[[ DATA FOR THIS EXERCISE open ]]
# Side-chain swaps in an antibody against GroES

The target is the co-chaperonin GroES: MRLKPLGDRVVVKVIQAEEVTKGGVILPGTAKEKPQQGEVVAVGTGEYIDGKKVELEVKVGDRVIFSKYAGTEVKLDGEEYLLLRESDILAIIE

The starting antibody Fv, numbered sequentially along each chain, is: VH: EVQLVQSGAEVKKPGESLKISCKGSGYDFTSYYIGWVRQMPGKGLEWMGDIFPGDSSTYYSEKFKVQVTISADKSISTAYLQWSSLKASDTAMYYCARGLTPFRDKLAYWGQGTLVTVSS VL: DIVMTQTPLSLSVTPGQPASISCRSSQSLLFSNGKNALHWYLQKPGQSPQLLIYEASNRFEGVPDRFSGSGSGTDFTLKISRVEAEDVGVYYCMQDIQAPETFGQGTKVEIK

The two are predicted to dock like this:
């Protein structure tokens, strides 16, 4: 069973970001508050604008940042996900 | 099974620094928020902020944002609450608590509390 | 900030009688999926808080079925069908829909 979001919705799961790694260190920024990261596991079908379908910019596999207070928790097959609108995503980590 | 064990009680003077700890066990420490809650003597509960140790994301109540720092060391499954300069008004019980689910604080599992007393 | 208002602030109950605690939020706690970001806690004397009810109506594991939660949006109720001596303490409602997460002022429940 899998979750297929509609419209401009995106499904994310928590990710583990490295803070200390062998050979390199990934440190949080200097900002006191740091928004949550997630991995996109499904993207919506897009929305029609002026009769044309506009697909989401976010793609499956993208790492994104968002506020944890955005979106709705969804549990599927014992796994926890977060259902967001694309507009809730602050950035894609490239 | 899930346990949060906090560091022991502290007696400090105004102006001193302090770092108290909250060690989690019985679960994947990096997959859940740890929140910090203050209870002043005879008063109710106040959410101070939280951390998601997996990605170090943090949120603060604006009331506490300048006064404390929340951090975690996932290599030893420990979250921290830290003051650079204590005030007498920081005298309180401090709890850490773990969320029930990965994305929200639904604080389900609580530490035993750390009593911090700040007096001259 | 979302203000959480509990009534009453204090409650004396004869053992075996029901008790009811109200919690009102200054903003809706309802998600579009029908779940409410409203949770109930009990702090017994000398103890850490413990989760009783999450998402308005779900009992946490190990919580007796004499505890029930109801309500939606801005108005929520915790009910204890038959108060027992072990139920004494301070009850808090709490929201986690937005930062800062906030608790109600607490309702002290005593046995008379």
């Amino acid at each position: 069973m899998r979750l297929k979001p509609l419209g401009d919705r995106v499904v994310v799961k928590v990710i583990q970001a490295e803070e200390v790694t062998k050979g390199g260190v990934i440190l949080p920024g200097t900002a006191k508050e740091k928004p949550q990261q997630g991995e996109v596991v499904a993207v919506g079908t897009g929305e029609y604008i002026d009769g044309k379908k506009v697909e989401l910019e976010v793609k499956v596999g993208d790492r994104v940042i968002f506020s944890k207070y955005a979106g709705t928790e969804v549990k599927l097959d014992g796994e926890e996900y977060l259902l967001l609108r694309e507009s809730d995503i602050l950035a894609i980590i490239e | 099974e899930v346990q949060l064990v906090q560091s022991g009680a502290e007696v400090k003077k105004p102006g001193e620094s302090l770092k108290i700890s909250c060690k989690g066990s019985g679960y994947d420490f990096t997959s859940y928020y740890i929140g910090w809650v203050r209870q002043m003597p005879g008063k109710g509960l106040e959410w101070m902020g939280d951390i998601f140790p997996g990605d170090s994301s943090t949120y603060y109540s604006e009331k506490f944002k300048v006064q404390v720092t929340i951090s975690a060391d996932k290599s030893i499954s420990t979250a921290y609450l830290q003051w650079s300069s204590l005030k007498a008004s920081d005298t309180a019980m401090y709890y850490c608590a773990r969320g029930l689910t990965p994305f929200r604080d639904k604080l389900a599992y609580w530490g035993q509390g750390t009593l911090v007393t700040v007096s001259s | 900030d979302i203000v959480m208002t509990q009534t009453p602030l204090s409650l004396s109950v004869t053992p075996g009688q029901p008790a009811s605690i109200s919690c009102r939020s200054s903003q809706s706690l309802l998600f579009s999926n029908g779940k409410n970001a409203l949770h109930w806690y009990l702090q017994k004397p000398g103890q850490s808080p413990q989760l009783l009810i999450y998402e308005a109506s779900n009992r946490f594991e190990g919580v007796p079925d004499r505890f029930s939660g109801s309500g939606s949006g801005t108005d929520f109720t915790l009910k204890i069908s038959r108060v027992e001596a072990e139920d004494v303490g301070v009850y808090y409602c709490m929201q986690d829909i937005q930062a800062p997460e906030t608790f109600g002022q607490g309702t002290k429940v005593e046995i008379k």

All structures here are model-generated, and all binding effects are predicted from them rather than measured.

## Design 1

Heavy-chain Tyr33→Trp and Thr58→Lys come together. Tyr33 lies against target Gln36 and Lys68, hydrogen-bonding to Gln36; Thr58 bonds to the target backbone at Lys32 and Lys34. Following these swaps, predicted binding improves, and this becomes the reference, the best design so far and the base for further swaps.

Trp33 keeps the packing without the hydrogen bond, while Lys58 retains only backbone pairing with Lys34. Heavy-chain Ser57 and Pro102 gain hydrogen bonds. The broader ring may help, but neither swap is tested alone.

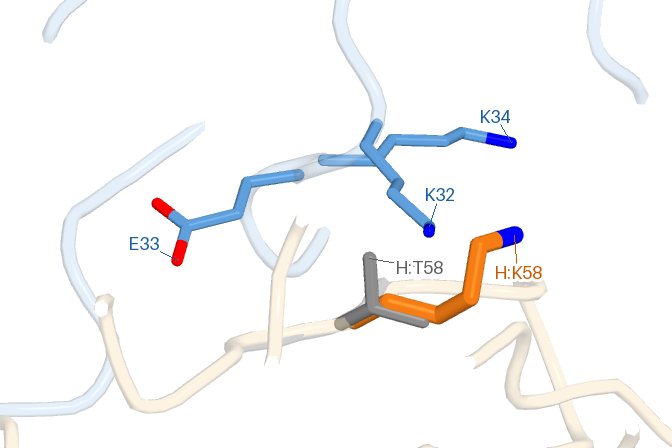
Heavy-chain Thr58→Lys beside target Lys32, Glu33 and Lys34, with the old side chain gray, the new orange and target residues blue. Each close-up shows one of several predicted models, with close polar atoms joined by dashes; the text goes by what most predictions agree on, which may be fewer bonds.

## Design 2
[[ DATA FOR THIS EXERCISE closed ]]
## PROBLEM REQUIREMENTS
What is needed is an exact retyping of every line from the one containing "Heavy-chain Thr58→Lys beside" through the final line of the entries, and only those lines.

## TASK RESULT
Heavy-chain Thr58→Lys beside target Lys32, Glu33 and Lys34, with the old side chain gray, the new orange and target residues blue. Each close-up shows one of several predicted models, with close polar atoms joined by dashes; the text goes by what most predictions agree on, which may be fewer bonds.

## Design 2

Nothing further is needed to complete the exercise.